Single cell analysis of RNA foci shows a heterogeneous behavior
between and within patients´ myoblasts, with several molecular
alterations linked to muscle function
For these experiments, we developed a fast protocol of RNA foci
staining, in order to preserve RNA for posterior analysis. Two
approaches were used to perform RNA foci single cell quantification:
single cell Fluidigm C1 platform; and sorting cytometry.
In the first approach, previously stained, single myoblasts were
captured into the C1 IFC chip and were visible by bright field
microscopy (Figure 1A ). 4′,6-diamidino-2-phenylindole (DAPI)
fluorescent signal was also visible in captured myoblasts. However, we
failed to detect RNA foci fluorescent signal (Figure 1B ), but
the latter could be detected in the same cells and with the same
staining when using standard immunocytochemistry (Figure 1C ).
We found incompatibility of the focal distance of the microscope with
the thickness of the chip, which was much higher and made it impossible
to focus on such small particles as the RNA foci.
Due to the problems found in the first approach, we started a second
approach based on sorting cytometry. By this technique, we were able to
isolate and count foci from 39 to 72 single myoblasts (depending on the
patient) of 120 myoblasts that were sorted for every patient
(Table S1 ). The wells from the 96-well plates used to sort the
myoblasts were analyzed with a fluorescent microscope. The number of RNA
foci per myoblast was manually annotated from right to left and top to
bottom in the plates.
We found evidence of heterogeneity in myoblast foci number both between
and within patients (Figure 2 , Table 1 ). The
percentage of DM1 myoblasts with RNA foci was high in three of the cell
lines (>80%). However, the distribution of RNA foci per
myoblast was very different in every patient (Figure 3 ). In all
myoblast cell lines we could find some myoblasts without foci,
indicating a dynamic process of foci accumulation, that reached a
maximum of 7 RNA foci in some myoblasts. However, when looking at all
the DM1 myoblasts analyzed in this study, we concluded that most of them
were carrying between 0 to 3 RNA foci (20% had 0 RNA foci, 21% 1 RNA
foci, 24% 2 RNA foci, 22% 3 RNA foci, 10% 4 RNA foci, and 2% 5-7 RNA
foci). No foci was observed in the myoblasts of healthy controls.

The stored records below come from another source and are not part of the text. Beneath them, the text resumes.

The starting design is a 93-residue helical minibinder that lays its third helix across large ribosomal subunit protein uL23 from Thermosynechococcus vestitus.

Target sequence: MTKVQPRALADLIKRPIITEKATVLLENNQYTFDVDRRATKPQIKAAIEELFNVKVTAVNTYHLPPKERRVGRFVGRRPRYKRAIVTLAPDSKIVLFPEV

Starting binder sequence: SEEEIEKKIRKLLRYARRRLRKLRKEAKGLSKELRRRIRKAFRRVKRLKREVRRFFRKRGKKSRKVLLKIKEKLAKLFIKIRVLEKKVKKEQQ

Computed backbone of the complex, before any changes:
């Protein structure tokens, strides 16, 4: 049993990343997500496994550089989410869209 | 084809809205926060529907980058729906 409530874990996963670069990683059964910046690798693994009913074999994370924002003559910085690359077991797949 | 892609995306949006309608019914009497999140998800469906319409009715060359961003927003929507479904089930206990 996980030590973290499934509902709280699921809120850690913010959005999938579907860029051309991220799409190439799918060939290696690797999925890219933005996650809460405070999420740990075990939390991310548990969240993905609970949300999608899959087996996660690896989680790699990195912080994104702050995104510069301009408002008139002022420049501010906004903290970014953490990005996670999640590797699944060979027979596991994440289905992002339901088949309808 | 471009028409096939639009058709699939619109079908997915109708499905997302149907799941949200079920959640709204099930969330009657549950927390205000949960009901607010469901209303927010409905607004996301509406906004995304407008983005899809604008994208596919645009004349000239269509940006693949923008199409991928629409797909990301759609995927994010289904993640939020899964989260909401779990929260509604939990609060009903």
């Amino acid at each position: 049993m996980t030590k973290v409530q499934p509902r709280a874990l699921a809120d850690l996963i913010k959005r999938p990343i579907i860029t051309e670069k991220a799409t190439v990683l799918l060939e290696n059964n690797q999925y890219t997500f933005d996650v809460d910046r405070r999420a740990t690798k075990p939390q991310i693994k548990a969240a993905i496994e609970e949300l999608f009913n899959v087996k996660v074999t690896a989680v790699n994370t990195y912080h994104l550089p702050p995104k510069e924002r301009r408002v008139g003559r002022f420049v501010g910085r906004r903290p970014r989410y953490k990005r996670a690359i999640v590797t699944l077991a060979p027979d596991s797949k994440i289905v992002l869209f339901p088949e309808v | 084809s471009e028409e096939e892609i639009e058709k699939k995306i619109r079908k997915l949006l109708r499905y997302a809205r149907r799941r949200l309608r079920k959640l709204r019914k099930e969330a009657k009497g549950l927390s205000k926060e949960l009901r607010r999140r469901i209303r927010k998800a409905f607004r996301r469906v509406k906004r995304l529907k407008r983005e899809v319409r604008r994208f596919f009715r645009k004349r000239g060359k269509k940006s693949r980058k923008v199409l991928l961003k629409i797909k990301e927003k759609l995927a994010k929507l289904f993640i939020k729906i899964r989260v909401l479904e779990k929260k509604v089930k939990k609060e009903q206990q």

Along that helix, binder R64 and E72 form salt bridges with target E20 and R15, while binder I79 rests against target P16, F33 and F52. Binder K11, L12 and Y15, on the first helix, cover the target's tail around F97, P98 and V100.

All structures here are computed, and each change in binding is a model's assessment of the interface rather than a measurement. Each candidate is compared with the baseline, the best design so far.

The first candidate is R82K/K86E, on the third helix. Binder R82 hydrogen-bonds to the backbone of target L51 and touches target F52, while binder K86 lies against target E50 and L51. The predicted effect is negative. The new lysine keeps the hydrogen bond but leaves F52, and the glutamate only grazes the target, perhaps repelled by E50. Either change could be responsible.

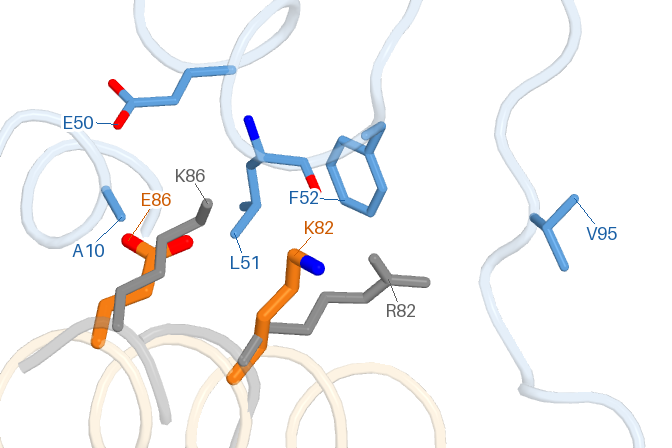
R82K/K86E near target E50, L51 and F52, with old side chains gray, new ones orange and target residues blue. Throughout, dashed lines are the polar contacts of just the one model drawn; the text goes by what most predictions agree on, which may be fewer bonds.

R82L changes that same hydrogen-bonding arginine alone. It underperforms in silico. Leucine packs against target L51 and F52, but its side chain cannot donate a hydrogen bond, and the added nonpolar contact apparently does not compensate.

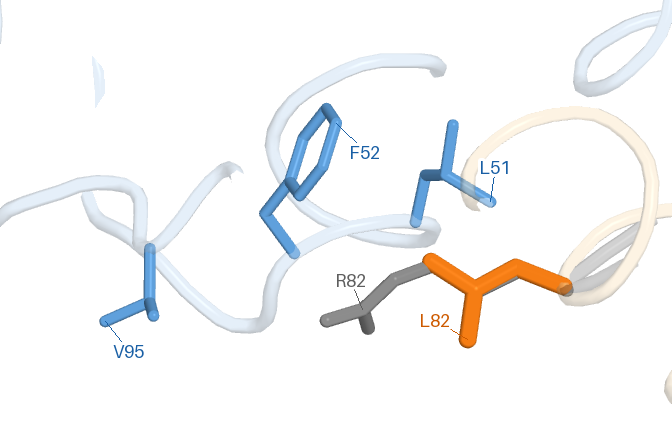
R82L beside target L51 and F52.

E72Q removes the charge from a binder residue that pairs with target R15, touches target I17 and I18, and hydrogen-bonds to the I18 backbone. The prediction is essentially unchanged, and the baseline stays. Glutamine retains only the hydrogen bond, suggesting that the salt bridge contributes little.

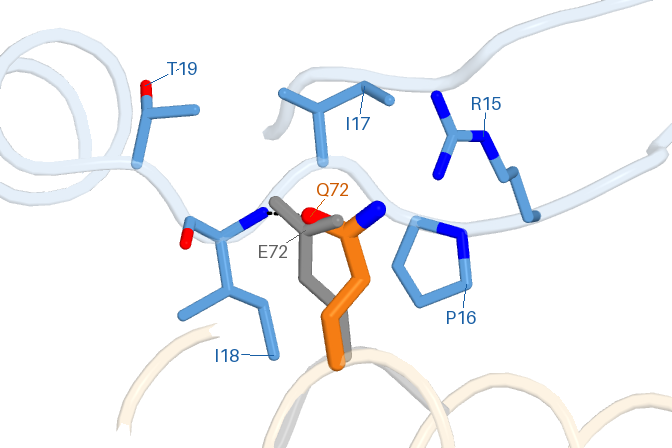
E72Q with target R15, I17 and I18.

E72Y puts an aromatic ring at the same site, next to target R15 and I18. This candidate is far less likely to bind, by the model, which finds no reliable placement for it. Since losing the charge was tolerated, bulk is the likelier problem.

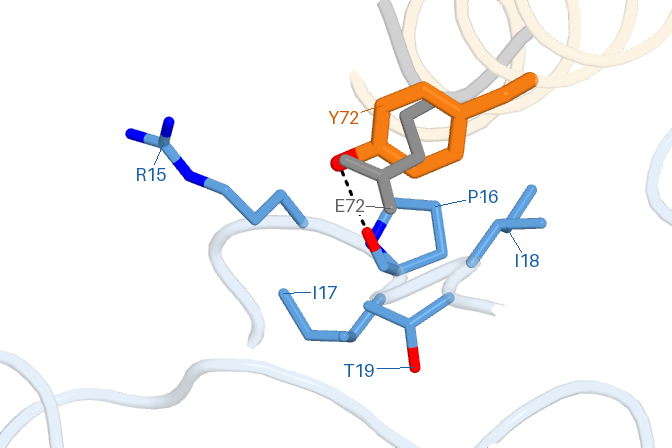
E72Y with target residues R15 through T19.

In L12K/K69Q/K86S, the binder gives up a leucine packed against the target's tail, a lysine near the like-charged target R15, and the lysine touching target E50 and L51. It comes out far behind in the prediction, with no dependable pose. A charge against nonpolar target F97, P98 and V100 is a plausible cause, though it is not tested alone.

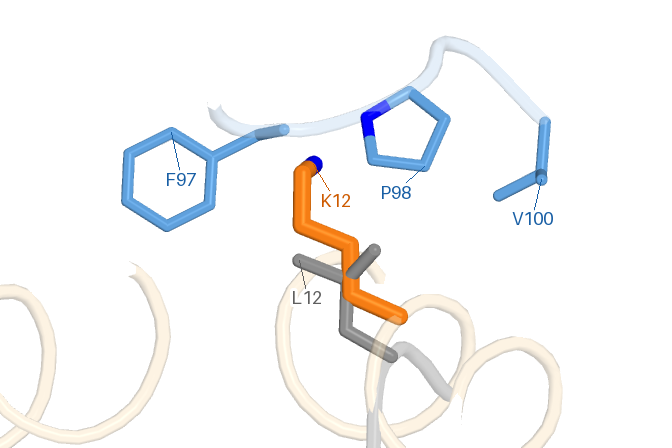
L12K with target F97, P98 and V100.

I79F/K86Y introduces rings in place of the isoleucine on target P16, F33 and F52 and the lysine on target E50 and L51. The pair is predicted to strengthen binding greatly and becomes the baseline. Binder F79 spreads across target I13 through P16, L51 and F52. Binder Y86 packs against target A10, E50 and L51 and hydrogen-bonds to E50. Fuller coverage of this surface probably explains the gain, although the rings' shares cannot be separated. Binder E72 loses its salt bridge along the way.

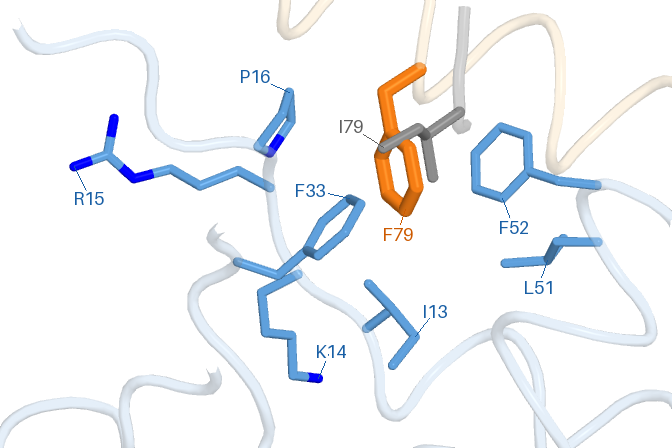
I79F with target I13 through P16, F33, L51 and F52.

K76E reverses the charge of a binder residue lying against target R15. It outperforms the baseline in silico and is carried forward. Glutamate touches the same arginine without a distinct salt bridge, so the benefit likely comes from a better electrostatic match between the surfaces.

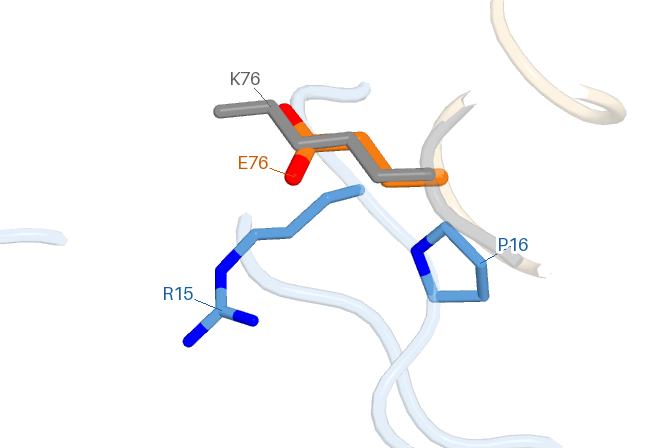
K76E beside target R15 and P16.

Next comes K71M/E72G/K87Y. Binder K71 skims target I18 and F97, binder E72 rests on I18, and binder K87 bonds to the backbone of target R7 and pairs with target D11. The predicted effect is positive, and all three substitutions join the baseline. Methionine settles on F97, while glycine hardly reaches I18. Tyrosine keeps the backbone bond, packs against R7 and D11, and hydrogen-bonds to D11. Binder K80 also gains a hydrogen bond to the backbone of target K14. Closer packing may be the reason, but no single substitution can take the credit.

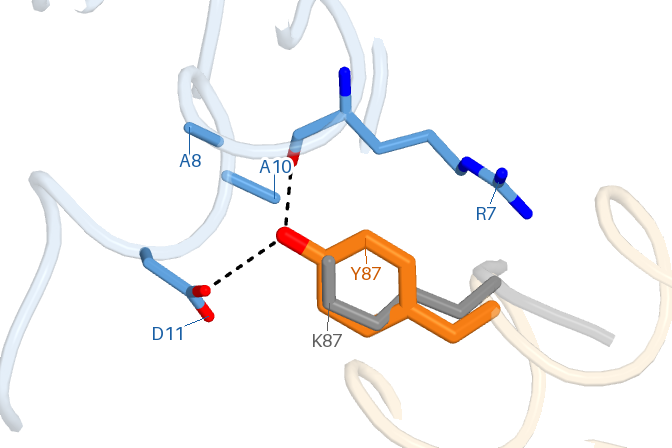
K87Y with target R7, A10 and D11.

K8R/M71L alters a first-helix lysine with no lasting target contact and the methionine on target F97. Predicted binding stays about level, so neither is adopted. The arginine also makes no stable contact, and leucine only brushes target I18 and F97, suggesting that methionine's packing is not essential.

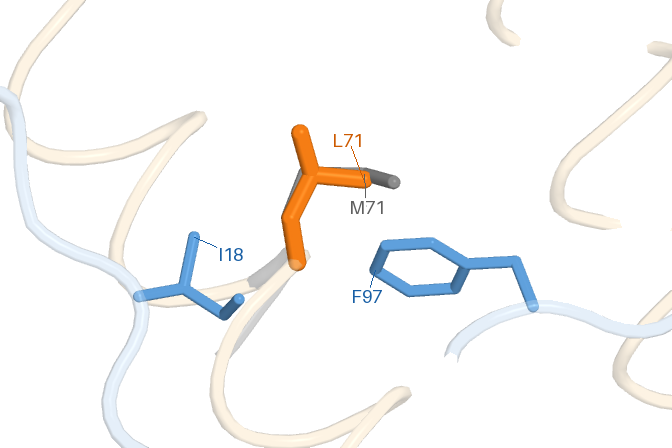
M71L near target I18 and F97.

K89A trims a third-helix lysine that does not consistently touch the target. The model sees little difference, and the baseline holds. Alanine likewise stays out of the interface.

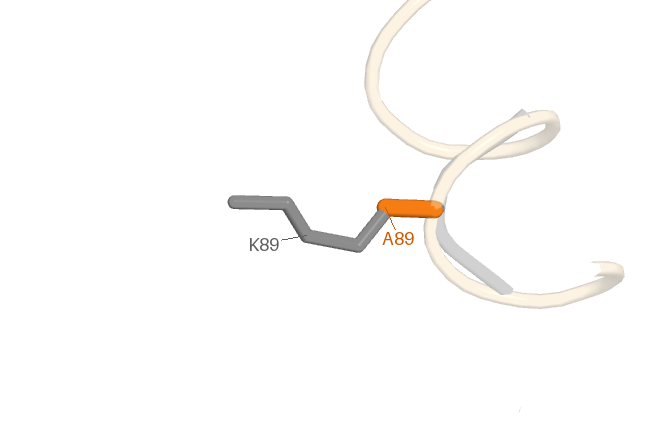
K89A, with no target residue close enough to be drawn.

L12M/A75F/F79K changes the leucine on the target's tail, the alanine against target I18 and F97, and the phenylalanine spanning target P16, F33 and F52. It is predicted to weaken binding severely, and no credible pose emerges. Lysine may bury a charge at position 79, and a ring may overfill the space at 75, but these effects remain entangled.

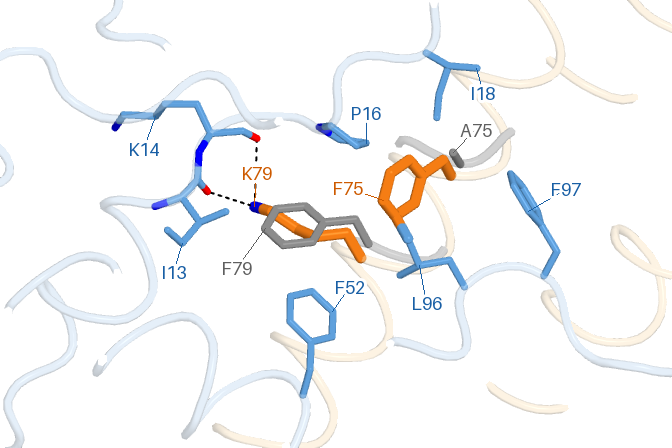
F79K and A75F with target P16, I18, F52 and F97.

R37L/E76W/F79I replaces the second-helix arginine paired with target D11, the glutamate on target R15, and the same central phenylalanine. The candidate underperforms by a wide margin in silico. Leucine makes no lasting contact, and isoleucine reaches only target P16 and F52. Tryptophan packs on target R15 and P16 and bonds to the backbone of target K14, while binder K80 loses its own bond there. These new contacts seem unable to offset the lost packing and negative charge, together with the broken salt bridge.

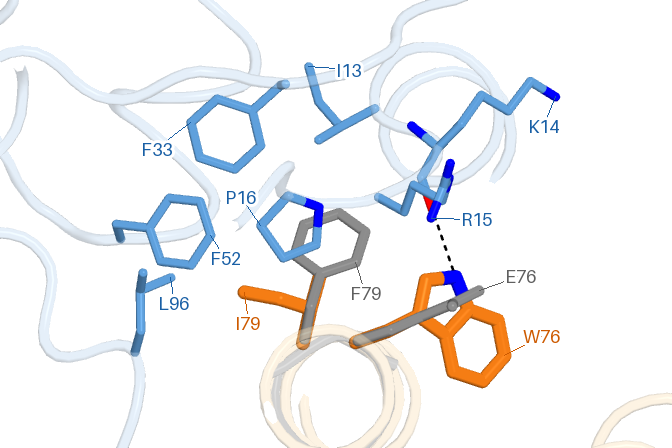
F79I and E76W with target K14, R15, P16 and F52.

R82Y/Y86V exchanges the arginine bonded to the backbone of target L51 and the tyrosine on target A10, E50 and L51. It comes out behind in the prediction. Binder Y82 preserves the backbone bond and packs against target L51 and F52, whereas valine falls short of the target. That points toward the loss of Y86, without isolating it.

Although no correlation with CTG repeat number was found, P5 (who was
the carrier of the shortest CTG expansion in myoblasts) was showing the
highest number of myoblasts without RNA foci. Regarding muscle function
and disability, P4 (the most severely affected patient) had more
myoblasts carrying numerous foci than the rest of the patients and less
myoblasts without RNA foci. We found a correlation between 6MWD and the
mean number of foci per cell (p=0.017) and foci median (p=0.005).